*** Record set Section Begins ***
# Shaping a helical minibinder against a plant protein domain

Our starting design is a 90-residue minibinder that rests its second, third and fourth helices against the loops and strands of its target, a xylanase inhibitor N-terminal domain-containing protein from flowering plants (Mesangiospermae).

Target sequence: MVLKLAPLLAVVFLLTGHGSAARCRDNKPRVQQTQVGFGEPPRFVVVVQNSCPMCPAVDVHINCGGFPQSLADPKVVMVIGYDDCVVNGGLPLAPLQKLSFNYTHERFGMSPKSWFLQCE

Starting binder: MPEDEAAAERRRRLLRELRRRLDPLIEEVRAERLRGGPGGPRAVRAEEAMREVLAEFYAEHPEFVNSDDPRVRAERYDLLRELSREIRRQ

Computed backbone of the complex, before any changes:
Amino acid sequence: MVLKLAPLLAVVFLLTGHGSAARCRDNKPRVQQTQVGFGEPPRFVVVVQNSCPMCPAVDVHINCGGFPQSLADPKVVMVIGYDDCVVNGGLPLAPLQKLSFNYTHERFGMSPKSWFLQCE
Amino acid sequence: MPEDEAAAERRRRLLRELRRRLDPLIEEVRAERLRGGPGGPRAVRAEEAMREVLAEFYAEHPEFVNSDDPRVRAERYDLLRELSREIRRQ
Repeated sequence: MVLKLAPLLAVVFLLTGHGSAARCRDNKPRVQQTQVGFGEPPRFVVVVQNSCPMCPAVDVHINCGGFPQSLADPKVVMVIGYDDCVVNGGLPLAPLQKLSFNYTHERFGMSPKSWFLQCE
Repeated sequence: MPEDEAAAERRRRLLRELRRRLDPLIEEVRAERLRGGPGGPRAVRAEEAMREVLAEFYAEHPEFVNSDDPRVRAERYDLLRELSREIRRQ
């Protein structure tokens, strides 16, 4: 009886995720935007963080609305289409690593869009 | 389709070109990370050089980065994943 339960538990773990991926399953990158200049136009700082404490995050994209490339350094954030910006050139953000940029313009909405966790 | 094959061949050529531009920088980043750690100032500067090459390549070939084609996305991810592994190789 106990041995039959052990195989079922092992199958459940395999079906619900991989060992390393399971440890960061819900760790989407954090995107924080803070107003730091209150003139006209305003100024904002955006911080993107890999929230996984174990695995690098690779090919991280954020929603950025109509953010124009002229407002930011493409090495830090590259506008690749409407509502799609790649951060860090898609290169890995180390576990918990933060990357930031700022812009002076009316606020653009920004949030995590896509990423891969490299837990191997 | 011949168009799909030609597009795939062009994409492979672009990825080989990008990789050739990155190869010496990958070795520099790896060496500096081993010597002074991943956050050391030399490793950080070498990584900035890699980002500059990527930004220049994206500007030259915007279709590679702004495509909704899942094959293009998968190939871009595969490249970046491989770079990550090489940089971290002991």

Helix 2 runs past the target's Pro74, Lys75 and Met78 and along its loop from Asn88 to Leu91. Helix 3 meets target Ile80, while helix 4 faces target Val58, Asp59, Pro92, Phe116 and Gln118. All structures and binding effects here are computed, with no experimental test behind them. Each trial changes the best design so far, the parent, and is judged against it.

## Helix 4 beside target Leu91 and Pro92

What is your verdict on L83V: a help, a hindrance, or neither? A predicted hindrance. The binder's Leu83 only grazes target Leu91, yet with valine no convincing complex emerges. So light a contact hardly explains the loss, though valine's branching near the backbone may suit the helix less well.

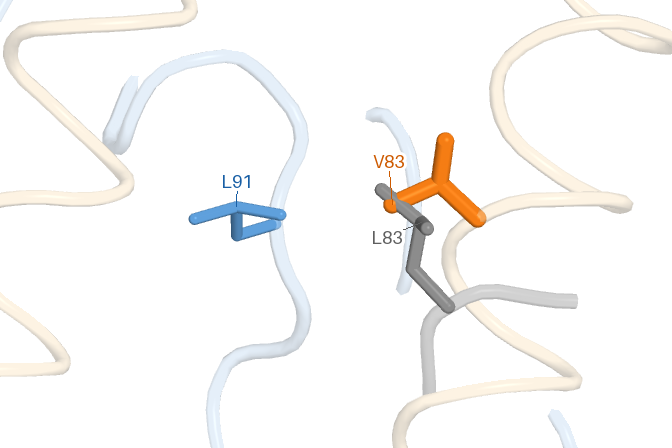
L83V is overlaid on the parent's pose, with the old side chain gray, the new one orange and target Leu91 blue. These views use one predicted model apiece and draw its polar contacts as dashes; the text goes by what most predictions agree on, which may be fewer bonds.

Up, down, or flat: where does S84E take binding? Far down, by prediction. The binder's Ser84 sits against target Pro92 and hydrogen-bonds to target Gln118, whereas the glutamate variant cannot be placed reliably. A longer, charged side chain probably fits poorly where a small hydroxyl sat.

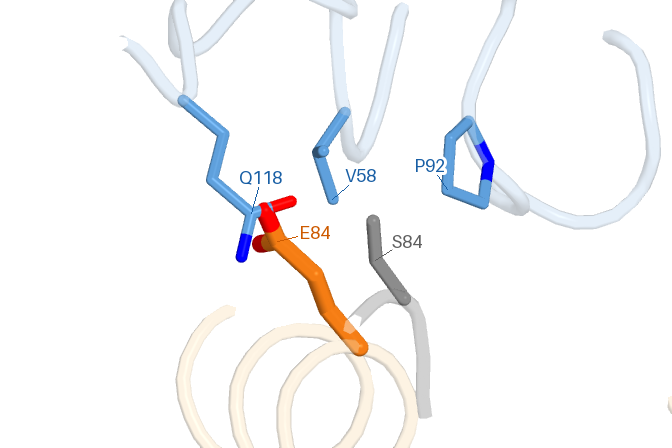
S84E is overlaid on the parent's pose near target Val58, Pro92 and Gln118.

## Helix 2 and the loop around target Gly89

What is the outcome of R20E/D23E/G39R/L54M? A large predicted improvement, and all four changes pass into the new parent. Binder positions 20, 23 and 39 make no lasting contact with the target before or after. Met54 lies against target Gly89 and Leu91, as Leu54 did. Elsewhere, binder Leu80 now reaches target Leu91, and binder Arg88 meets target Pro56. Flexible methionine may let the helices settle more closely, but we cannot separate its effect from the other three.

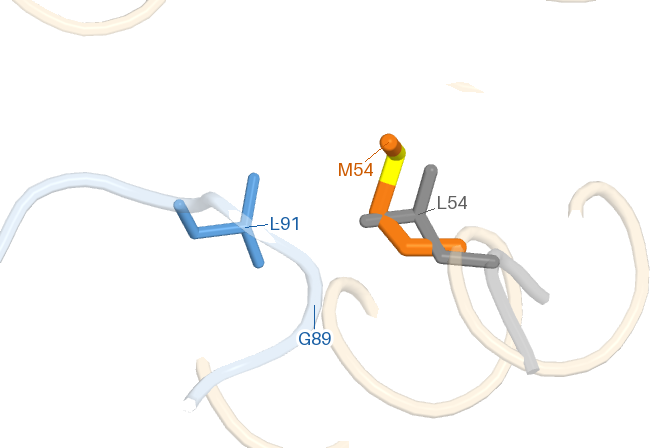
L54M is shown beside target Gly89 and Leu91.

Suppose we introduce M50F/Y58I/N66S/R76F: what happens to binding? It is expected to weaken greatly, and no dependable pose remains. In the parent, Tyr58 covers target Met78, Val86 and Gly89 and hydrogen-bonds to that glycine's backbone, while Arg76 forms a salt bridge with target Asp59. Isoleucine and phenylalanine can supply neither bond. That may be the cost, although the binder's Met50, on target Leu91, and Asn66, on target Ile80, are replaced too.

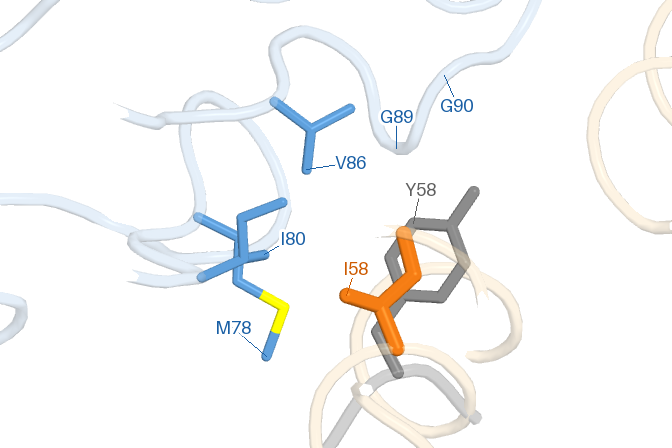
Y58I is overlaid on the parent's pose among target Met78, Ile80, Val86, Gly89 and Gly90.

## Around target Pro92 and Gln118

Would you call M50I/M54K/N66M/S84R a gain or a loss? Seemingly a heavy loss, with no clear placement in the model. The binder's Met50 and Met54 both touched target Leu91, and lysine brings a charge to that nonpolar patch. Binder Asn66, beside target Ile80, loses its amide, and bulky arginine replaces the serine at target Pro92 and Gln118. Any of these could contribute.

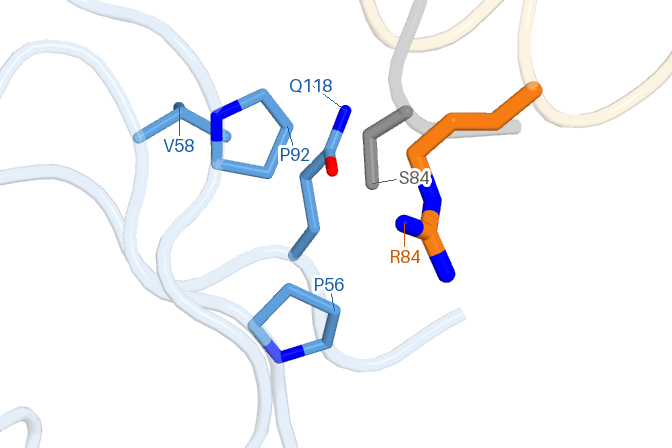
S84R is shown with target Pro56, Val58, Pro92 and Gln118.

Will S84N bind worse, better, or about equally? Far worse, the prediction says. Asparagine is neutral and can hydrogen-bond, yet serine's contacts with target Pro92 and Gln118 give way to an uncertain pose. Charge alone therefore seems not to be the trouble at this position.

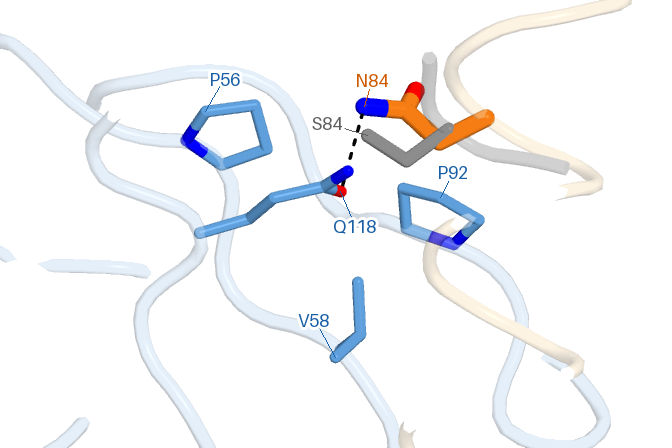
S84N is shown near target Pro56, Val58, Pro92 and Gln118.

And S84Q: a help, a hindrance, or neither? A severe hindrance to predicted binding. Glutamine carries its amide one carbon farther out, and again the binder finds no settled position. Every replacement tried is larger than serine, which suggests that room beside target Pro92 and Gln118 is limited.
*** Record set Section Ends ***
## What is required
Find the lines in the data that hold the word "loss". Reply with how many there are and nothing more.

## Response box
2